Details of the balance sheet of Bank Austria Creditanstalt
In the 2003 financial year, Bank Austria Creditanstalt further reduced its total assets through specific measures, from EUR 148 billion at 31 December 2002 to EUR 137 billion at the end of 2003. This reflects the sale of BA-CA Asset Finance, a company based in Glasgow, and the reduction of Bank Austria Creditanstalt's interbank business. Bank Austria Creditanstalt pursues the strategy of minimising interbank business, which is closely connected with Treasury operations, with due regard to risk and cost aspects. More precisely, the aim is to reduce capital required to be allocated to such business and the liqudity costs. This is done by conducting trading activities mainly via derivatives.
These effects are reflected very clearly in the balance sheet items: on the assets side, loans and advances to, and placements with, banks were significantly reduced, by 15 per cent to EUR 25.1 billion (2002: EUR 29.6 billion). Loans and advances to customers, totalling EUR 76 billion, matched the previous year's level (2002: EUR 76.4 billion). Loan loss provisions declined by 3.6 per cent to EUR 3.5 billion (2002: EUR 3.6 billion). Trading assets, which are recognised at their market prices, fell by 14.8 per cent to EUR 16.1 billion (2002: EUR 19.0 billion). Investments were reduced by 11.5 per cent to EUR 15.9 billion (2002: EUR 18.0 billion). The decline in this item was due to various factors including sales of equity interests.

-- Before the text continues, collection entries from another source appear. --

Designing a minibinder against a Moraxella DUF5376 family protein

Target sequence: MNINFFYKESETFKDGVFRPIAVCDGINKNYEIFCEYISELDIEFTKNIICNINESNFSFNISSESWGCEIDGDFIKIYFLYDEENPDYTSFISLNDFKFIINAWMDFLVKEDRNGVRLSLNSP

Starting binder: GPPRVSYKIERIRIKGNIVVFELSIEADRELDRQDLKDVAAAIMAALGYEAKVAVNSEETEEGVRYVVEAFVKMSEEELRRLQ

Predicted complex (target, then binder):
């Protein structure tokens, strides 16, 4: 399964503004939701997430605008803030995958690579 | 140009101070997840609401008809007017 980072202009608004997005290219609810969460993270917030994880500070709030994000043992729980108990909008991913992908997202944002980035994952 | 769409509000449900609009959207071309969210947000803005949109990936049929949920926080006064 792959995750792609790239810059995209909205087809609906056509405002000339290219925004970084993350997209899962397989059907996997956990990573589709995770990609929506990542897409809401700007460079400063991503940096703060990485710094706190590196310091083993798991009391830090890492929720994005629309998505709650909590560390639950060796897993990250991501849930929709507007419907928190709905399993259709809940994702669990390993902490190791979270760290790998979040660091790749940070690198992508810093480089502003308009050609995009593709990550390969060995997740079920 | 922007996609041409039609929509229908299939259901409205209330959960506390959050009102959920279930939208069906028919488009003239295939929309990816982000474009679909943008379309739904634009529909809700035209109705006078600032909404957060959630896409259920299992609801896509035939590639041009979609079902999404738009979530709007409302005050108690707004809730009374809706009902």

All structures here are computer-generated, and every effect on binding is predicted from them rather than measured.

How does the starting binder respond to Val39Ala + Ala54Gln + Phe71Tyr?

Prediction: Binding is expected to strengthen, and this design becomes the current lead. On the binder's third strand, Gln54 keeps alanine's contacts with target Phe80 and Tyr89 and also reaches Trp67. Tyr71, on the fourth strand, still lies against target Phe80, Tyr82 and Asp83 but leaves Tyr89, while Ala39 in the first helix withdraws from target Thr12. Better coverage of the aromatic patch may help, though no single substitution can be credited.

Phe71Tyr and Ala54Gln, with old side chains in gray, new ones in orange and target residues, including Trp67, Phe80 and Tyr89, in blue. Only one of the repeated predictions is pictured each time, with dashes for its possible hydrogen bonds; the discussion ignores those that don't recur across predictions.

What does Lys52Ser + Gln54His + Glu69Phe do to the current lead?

On the liabilities side, amounts owed to banks fell by 4.6 per cent to EUR 39.1 billion (2002: EUR 41.0 billion). Amounts owed to customers declined by 4.8 per cent to EUR 53.8 billion (2002: EUR 56.6 billion). Liabilities evidenced by certificates were reduced by 13.0 per cent to EUR 17.4 billion (2002: EUR 20.0 billion). Trading liabilities declined by 18.5 per cent to EUR 8.6 billion (2002: EUR 10.5 billion). Subordinated capital declined by 16.1 per cent to EUR 5.4 billion (2002: EUR 6.5 billion). Shareholders' equity rose substantially, by EUR 1.2 billion or 26.2 per cent, to EUR 5.8 billion (2002: EUR 4.6 billion).

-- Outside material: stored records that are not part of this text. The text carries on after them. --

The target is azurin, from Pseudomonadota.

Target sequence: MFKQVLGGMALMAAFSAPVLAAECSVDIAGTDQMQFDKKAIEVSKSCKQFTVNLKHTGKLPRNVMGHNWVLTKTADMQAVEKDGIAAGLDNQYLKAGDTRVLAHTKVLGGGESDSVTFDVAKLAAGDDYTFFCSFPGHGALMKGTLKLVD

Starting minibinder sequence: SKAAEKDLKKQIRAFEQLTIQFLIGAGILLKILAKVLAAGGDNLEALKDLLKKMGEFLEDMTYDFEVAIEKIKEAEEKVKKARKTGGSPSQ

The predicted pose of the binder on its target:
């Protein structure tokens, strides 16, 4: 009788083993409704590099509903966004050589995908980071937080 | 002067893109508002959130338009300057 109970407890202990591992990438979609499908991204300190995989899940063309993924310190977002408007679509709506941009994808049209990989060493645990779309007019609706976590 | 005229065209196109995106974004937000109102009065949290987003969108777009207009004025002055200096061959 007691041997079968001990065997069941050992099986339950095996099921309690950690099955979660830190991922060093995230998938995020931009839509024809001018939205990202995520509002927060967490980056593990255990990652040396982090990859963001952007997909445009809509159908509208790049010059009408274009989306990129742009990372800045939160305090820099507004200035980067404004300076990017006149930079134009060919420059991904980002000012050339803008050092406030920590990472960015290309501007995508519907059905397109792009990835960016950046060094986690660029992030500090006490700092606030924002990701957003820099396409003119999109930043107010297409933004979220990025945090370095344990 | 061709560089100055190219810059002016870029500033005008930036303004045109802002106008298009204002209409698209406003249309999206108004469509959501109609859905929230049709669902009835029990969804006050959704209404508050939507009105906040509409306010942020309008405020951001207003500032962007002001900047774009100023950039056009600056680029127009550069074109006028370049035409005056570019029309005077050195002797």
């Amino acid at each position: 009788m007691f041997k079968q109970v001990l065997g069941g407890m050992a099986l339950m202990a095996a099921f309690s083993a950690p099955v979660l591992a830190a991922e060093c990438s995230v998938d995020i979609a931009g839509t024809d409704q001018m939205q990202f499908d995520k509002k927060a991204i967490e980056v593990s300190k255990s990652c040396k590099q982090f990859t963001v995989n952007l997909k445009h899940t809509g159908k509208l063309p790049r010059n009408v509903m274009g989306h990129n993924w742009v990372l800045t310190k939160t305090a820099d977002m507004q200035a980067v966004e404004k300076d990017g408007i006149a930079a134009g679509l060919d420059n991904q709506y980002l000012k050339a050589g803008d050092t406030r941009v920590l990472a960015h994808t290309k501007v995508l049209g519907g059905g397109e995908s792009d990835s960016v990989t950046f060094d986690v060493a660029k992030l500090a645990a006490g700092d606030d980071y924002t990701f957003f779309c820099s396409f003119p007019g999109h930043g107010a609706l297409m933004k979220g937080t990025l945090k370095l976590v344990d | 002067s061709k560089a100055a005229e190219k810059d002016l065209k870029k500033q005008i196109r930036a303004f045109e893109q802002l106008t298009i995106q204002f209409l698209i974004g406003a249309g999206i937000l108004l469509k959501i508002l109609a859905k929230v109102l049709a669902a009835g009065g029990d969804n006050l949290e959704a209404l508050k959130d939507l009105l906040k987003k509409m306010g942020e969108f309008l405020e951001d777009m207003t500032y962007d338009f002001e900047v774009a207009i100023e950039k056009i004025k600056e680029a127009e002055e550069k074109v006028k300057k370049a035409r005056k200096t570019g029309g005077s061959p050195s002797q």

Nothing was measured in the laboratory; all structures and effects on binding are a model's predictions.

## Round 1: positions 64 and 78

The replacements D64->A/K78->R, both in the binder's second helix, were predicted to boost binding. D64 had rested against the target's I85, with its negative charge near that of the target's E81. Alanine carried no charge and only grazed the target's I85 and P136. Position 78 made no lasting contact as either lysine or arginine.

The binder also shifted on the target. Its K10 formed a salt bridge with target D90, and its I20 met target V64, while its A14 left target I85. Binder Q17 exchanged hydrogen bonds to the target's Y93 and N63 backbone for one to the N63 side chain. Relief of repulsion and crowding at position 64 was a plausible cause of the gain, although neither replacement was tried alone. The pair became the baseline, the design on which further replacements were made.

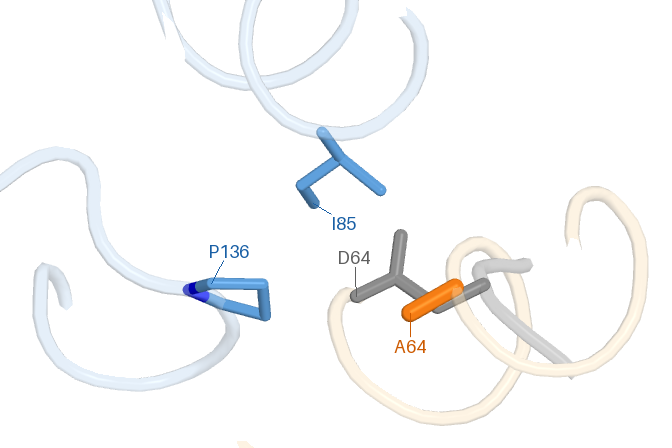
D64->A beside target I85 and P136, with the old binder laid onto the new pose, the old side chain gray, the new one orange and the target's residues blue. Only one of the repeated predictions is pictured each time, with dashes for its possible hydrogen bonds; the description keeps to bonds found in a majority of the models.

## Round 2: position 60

Outlook for 2004 and targets for 2006:
For the 2004 financial year, Bank Austria Creditanstalt expects a moderate increase in operating revenues. In combination with a further slight reduction of costs, this will lead to a double-digit percentage increase in operating profit. Under the basic scenario – excluding special risks arising from movements in interest rates and exchange rates – the bank aims to achieve an increase of over 15 per cent in net income before taxes, as a further step towards reaching the earnings targets for 2006.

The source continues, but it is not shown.